Restate all of the data precisely, omitting nothing.
━━━ Information given ━━━
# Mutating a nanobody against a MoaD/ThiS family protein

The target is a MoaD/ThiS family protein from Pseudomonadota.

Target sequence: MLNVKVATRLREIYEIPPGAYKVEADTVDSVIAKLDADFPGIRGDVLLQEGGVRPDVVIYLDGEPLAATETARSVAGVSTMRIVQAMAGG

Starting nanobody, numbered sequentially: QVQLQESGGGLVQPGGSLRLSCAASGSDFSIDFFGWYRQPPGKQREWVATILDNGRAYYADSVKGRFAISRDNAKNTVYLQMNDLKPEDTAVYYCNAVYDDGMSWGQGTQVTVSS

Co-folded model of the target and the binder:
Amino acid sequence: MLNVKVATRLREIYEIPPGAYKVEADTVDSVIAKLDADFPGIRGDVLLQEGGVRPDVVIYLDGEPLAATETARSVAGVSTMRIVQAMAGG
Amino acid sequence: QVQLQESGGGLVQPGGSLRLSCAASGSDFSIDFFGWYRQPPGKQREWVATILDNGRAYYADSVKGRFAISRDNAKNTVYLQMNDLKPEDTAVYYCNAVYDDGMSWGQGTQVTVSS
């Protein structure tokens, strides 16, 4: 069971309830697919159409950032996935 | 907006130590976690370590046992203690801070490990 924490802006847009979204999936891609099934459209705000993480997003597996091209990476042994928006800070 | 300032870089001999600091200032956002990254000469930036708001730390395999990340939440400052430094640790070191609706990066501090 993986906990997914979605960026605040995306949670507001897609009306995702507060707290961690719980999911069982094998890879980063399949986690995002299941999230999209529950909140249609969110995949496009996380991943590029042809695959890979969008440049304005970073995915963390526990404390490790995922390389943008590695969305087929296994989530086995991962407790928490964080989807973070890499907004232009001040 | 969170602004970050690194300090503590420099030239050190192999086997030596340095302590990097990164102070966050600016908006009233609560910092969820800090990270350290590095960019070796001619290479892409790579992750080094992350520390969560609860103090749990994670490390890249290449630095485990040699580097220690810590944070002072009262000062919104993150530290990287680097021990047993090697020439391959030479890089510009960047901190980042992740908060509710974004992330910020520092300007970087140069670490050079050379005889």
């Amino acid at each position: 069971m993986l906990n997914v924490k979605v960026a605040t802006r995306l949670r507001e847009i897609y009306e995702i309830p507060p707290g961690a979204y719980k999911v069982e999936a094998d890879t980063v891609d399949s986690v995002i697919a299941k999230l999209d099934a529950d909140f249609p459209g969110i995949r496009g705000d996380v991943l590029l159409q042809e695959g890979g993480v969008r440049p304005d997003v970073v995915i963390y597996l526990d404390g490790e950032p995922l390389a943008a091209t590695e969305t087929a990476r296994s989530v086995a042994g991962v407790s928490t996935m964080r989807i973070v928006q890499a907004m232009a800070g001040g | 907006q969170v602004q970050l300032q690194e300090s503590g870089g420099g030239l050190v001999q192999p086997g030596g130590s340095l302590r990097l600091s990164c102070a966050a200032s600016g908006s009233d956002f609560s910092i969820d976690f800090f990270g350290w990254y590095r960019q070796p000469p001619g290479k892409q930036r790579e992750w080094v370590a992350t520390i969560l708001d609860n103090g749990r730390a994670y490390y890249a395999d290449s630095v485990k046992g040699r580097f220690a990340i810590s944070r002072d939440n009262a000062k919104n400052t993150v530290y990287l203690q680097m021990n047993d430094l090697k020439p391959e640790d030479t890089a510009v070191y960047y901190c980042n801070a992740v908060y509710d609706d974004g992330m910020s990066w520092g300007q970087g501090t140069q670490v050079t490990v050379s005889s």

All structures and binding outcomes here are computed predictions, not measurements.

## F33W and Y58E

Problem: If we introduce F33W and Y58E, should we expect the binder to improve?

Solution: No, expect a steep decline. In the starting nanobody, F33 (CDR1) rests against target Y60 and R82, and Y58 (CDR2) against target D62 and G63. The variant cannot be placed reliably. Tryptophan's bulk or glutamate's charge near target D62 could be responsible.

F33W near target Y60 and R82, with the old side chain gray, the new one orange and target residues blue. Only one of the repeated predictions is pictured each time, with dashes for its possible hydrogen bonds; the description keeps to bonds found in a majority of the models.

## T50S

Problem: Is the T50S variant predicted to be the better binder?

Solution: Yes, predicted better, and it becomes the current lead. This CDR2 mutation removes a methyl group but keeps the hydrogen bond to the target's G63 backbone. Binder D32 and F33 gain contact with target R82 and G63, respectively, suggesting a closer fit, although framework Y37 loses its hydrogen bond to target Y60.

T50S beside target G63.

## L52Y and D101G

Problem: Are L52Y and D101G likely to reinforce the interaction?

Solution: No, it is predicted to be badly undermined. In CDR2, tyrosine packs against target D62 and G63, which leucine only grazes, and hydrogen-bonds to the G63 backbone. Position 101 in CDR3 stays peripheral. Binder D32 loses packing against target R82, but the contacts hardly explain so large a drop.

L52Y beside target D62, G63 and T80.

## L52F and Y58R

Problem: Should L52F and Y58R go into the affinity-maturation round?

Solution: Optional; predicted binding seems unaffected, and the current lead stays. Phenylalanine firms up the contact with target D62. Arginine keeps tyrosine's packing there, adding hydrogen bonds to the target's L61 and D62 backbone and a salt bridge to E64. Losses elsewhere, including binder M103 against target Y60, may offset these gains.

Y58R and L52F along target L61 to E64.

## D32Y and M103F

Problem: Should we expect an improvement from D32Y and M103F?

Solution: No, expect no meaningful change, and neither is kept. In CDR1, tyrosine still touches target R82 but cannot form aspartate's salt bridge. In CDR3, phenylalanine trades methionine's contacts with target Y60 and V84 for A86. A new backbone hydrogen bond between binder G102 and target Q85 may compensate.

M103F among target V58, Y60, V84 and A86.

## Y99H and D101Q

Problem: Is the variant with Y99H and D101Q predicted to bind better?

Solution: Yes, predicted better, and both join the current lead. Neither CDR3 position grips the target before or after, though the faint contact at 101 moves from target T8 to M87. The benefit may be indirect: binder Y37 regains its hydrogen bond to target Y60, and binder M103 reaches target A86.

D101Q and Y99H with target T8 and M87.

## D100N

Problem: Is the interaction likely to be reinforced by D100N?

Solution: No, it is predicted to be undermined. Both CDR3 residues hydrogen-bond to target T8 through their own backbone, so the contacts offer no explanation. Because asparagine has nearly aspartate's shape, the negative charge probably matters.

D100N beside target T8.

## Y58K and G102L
━━━
| Answer for this exercise |
# Mutating a nanobody against a MoaD/ThiS family protein

The target is a MoaD/ThiS family protein from Pseudomonadota.

Target sequence: MLNVKVATRLREIYEIPPGAYKVEADTVDSVIAKLDADFPGIRGDVLLQEGGVRPDVVIYLDGEPLAATETARSVAGVSTMRIVQAMAGG

Starting nanobody, numbered sequentially: QVQLQESGGGLVQPGGSLRLSCAASGSDFSIDFFGWYRQPPGKQREWVATILDNGRAYYADSVKGRFAISRDNAKNTVYLQMNDLKPEDTAVYYCNAVYDDGMSWGQGTQVTVSS

Co-folded model of the target and the binder:
Amino acid sequence: MLNVKVATRLREIYEIPPGAYKVEADTVDSVIAKLDADFPGIRGDVLLQEGGVRPDVVIYLDGEPLAATETARSVAGVSTMRIVQAMAGG
Amino acid sequence: QVQLQESGGGLVQPGGSLRLSCAASGSDFSIDFFGWYRQPPGKQREWVATILDNGRAYYADSVKGRFAISRDNAKNTVYLQMNDLKPEDTAVYYCNAVYDDGMSWGQGTQVTVSS
């Protein structure tokens, strides 16, 4: 069971309830697919159409950032996935 | 907006130590976690370590046992203690801070490990 924490802006847009979204999936891609099934459209705000993480997003597996091209990476042994928006800070 | 300032870089001999600091200032956002990254000469930036708001730390395999990340939440400052430094640790070191609706990066501090 993986906990997914979605960026605040995306949670507001897609009306995702507060707290961690719980999911069982094998890879980063399949986690995002299941999230999209529950909140249609969110995949496009996380991943590029042809695959890979969008440049304005970073995915963390526990404390490790995922390389943008590695969305087929296994989530086995991962407790928490964080989807973070890499907004232009001040 | 969170602004970050690194300090503590420099030239050190192999086997030596340095302590990097990164102070966050600016908006009233609560910092969820800090990270350290590095960019070796001619290479892409790579992750080094992350520390969560609860103090749990994670490390890249290449630095485990040699580097220690810590944070002072009262000062919104993150530290990287680097021990047993090697020439391959030479890089510009960047901190980042992740908060509710974004992330910020520092300007970087140069670490050079050379005889």
């Amino acid at each position: 069971m993986l906990n997914v924490k979605v960026a605040t802006r995306l949670r507001e847009i897609y009306e995702i309830p507060p707290g961690a979204y719980k999911v069982e999936a094998d890879t980063v891609d399949s986690v995002i697919a299941k999230l999209d099934a529950d909140f249609p459209g969110i995949r496009g705000d996380v991943l590029l159409q042809e695959g890979g993480v969008r440049p304005d997003v970073v995915i963390y597996l526990d404390g490790e950032p995922l390389a943008a091209t590695e969305t087929a990476r296994s989530v086995a042994g991962v407790s928490t996935m964080r989807i973070v928006q890499a907004m232009a800070g001040g | 907006q969170v602004q970050l300032q690194e300090s503590g870089g420099g030239l050190v001999q192999p086997g030596g130590s340095l302590r990097l600091s990164c102070a966050a200032s600016g908006s009233d956002f609560s910092i969820d976690f800090f990270g350290w990254y590095r960019q070796p000469p001619g290479k892409q930036r790579e992750w080094v370590a992350t520390i969560l708001d609860n103090g749990r730390a994670y490390y890249a395999d290449s630095v485990k046992g040699r580097f220690a990340i810590s944070r002072d939440n009262a000062k919104n400052t993150v530290y990287l203690q680097m021990n047993d430094l090697k020439p391959e640790d030479t890089a510009v070191y960047y901190c980042n801070a992740v908060y509710d609706d974004g992330m910020s990066w520092g300007q970087g501090t140069q670490v050079t490990v050379s005889s």

All structures and binding outcomes here are computed predictions, not measurements.

## F33W and Y58E

Problem: If we introduce F33W and Y58E, should we expect the binder to improve?

Solution: No, expect a steep decline. In the starting nanobody, F33 (CDR1) rests against target Y60 and R82, and Y58 (CDR2) against target D62 and G63. The variant cannot be placed reliably. Tryptophan's bulk or glutamate's charge near target D62 could be responsible.

F33W near target Y60 and R82, with the old side chain gray, the new one orange and target residues blue. Only one of the repeated predictions is pictured each time, with dashes for its possible hydrogen bonds; the description keeps to bonds found in a majority of the models.

## T50S

Problem: Is the T50S variant predicted to be the better binder?

Solution: Yes, predicted better, and it becomes the current lead. This CDR2 mutation removes a methyl group but keeps the hydrogen bond to the target's G63 backbone. Binder D32 and F33 gain contact with target R82 and G63, respectively, suggesting a closer fit, although framework Y37 loses its hydrogen bond to target Y60.

T50S beside target G63.

## L52Y and D101G

Problem: Are L52Y and D101G likely to reinforce the interaction?

Solution: No, it is predicted to be badly undermined. In CDR2, tyrosine packs against target D62 and G63, which leucine only grazes, and hydrogen-bonds to the G63 backbone. Position 101 in CDR3 stays peripheral. Binder D32 loses packing against target R82, but the contacts hardly explain so large a drop.

L52Y beside target D62, G63 and T80.

## L52F and Y58R

Problem: Should L52F and Y58R go into the affinity-maturation round?

Solution: Optional; predicted binding seems unaffected, and the current lead stays. Phenylalanine firms up the contact with target D62. Arginine keeps tyrosine's packing there, adding hydrogen bonds to the target's L61 and D62 backbone and a salt bridge to E64. Losses elsewhere, including binder M103 against target Y60, may offset these gains.

Y58R and L52F along target L61 to E64.

## D32Y and M103F

Problem: Should we expect an improvement from D32Y and M103F?

Solution: No, expect no meaningful change, and neither is kept. In CDR1, tyrosine still touches target R82 but cannot form aspartate's salt bridge. In CDR3, phenylalanine trades methionine's contacts with target Y60 and V84 for A86. A new backbone hydrogen bond between binder G102 and target Q85 may compensate.

M103F among target V58, Y60, V84 and A86.

## Y99H and D101Q

Problem: Is the variant with Y99H and D101Q predicted to bind better?

Solution: Yes, predicted better, and both join the current lead. Neither CDR3 position grips the target before or after, though the faint contact at 101 moves from target T8 to M87. The benefit may be indirect: binder Y37 regains its hydrogen bond to target Y60, and binder M103 reaches target A86.

D101Q and Y99H with target T8 and M87.

## D100N

Problem: Is the interaction likely to be reinforced by D100N?

Solution: No, it is predicted to be undermined. Both CDR3 residues hydrogen-bond to target T8 through their own backbone, so the contacts offer no explanation. Because asparagine has nearly aspartate's shape, the negative charge probably matters.

D100N beside target T8.

## Y58K and G102L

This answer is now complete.